Okla Elliott

Possibility of Erasure | There Are Corpses Buried in Them
May 19, 2016 Elliott Okla

Possibility of Erasure

 

It is snowing this morning.
There are dry leaves on the ground
slowly turning white with the dry falling dust.
There is no sound, only distance—the world
is being erased like the gloomy memory
of a neighbor’s ex-husband’s brain cancer.
Further away in thought: tinkling scales
on a black piano no one will ever play again.
Yet further: the history of snow,
the metaphysics of cold.
Mere months ago,
there were flowers everywhere.
There were ancient children squealing
with idiotic ecstasy.

 

 

 

There Are Corpses Buried in Them

 

In their walls, cut in a frieze of desire
like the petrified flowers named in poems,
the lovers have gone mute with mutual hatred.

Their love has turned rotten and terrible.

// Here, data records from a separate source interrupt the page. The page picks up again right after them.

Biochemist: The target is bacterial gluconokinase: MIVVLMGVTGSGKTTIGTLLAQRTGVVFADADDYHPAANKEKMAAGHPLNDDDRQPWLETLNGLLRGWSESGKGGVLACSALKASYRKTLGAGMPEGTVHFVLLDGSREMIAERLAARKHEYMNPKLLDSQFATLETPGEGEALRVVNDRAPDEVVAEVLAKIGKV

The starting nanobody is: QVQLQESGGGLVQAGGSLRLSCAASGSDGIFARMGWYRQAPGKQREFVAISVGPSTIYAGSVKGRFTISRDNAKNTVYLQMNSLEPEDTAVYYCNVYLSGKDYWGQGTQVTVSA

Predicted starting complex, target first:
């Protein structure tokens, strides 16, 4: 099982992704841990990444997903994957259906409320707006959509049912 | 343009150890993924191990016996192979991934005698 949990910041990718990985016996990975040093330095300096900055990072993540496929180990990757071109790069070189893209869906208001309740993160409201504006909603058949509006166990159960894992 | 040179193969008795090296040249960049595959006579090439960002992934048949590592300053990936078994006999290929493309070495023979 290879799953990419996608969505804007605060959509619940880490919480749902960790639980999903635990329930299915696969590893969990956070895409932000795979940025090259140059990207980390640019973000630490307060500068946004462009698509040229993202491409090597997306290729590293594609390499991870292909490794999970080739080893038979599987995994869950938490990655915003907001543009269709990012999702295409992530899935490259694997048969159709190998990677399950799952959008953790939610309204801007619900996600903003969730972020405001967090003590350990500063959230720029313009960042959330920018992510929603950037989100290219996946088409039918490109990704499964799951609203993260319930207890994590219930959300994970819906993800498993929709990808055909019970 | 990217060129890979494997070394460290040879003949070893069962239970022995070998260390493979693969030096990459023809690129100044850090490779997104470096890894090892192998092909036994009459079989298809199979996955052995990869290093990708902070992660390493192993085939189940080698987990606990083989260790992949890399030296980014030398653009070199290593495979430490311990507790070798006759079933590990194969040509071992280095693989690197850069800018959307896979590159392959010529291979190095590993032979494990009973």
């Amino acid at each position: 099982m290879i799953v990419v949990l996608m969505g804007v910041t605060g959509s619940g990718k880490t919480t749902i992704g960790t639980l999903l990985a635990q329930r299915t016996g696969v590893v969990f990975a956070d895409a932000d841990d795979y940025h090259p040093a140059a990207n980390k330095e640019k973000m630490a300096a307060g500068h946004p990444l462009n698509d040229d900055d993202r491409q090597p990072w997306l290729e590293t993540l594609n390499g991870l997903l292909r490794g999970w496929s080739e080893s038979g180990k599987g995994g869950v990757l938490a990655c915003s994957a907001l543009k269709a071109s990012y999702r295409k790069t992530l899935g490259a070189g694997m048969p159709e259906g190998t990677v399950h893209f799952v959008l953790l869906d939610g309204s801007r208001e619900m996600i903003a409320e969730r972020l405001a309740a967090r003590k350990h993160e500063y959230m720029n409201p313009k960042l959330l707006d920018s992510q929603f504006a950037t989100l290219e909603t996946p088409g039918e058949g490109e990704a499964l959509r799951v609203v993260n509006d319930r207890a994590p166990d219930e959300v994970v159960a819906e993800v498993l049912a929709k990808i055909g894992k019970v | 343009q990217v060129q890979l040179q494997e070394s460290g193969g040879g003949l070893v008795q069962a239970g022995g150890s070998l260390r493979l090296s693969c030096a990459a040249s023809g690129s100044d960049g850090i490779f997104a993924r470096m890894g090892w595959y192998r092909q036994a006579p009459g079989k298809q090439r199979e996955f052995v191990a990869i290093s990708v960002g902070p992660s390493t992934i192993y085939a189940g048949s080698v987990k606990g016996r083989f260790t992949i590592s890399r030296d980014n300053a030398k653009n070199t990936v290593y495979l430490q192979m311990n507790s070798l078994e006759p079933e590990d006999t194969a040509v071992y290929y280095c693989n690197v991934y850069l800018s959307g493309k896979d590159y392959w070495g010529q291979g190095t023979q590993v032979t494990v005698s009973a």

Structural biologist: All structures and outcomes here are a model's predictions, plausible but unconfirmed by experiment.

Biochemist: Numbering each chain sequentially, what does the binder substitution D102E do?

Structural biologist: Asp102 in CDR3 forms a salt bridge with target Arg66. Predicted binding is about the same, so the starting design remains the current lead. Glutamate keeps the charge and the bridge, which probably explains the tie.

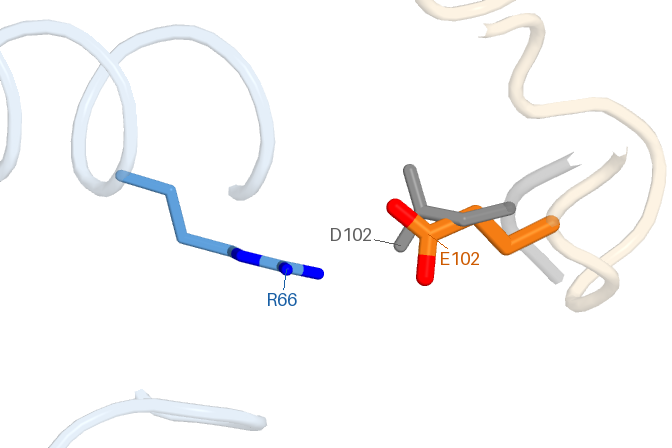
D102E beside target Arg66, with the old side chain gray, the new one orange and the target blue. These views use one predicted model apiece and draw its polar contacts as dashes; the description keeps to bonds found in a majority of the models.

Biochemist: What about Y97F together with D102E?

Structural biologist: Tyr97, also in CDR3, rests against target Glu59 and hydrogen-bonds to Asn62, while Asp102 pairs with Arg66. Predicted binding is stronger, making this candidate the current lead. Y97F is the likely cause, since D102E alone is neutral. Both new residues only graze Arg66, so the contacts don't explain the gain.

At night they still crawl on each other,
cavorting insects,
their limbs deep-black and entangled
in the nightly bed.

They laugh in each other’s faces,
though nothing is funny anymore.

If rock could walk, they might free themselves,
but the walls we build are sturdy.

And as in ancient times,
there are corpses buried in them.

Okla Elliott is an Illinois Distinguished Fellow at the University of Illinois where he works in the fields of comparative literature and trauma studies. He also holds an MFA from Ohio State University. His nonfiction, poetry, short fiction, and translations have appeared in Another Chicago Magazine, Harvard Review, Indiana Review, The Literary Review, New York Quarterly, Prairie Schooner, A Public Space, and Subtropics, among others. His books include From the Crooked Timber (short fiction), The Cartographer’s Ink (poetry), and The Doors You Mark Are Your Own (a novel co-authored with Raul Clement). His book of translation, Blackbirds in September: Selected Shorter Poems of Jürgen Becker, is forthcoming in late 2015.